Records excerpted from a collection
Content starts
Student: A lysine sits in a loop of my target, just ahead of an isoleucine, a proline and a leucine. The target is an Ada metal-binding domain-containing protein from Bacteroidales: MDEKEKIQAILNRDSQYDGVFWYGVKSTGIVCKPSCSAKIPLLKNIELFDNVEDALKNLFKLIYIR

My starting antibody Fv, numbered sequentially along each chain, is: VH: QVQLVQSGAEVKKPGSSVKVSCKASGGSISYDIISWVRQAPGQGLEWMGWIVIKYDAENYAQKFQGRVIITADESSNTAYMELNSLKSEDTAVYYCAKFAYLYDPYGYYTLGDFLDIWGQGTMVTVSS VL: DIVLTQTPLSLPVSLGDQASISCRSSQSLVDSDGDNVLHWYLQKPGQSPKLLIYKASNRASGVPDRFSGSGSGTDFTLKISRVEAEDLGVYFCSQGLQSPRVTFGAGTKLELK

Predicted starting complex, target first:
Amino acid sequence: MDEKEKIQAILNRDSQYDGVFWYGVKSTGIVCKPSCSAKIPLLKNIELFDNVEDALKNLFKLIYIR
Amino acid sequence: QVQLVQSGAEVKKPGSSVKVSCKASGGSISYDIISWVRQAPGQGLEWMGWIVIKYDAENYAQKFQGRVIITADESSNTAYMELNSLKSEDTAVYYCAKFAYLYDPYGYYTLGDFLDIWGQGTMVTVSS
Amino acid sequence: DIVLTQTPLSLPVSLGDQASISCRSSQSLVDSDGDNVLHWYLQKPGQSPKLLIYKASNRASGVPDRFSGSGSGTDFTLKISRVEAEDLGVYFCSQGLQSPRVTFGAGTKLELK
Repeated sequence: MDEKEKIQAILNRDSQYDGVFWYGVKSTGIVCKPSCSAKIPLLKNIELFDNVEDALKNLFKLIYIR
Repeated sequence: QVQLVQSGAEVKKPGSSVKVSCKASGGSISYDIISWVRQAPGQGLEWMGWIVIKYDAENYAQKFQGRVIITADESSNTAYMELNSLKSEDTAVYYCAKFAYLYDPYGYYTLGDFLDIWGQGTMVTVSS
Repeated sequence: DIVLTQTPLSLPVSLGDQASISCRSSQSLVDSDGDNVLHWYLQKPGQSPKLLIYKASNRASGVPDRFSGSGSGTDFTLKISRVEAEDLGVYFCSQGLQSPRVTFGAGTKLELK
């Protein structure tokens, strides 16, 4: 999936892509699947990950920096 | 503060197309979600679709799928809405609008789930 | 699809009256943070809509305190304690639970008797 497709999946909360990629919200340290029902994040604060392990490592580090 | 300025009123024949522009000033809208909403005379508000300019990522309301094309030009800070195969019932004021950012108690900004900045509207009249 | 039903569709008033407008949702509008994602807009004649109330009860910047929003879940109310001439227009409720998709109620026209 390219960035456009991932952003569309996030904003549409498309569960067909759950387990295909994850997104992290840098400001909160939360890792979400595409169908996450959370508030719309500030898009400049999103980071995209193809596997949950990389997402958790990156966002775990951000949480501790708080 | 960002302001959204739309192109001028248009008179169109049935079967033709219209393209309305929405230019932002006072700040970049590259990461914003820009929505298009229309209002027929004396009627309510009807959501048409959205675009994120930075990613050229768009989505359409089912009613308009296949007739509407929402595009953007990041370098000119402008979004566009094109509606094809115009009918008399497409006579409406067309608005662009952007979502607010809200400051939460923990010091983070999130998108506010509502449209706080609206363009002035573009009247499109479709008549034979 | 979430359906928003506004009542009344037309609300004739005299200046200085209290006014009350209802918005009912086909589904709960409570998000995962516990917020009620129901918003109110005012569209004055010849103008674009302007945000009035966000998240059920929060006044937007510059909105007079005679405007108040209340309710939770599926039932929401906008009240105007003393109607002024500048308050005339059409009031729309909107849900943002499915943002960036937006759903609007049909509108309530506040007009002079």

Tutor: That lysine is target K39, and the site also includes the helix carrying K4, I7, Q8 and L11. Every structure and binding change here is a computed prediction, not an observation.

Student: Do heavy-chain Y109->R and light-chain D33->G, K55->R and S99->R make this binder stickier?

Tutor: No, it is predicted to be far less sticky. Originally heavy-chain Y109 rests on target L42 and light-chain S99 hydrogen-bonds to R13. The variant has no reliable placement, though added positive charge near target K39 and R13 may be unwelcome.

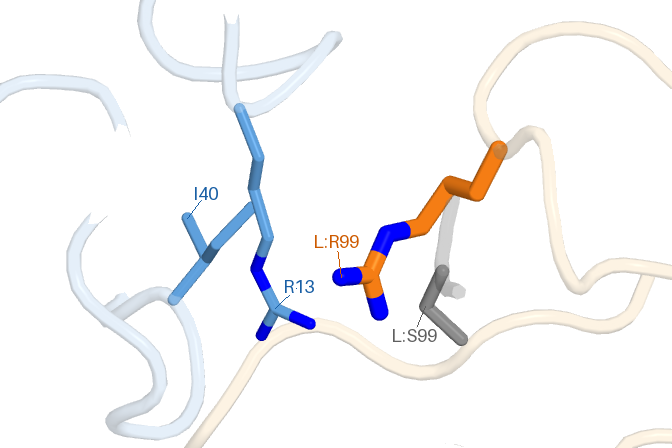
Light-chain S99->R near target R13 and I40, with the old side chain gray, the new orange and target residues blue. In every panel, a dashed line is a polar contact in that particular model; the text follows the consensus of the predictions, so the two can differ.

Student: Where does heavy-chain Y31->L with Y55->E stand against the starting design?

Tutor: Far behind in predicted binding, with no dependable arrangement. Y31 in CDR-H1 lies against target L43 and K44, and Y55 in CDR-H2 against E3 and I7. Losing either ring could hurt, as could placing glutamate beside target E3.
Content ends
Count the lines of the data that include the string "Amino", and give only that number.

3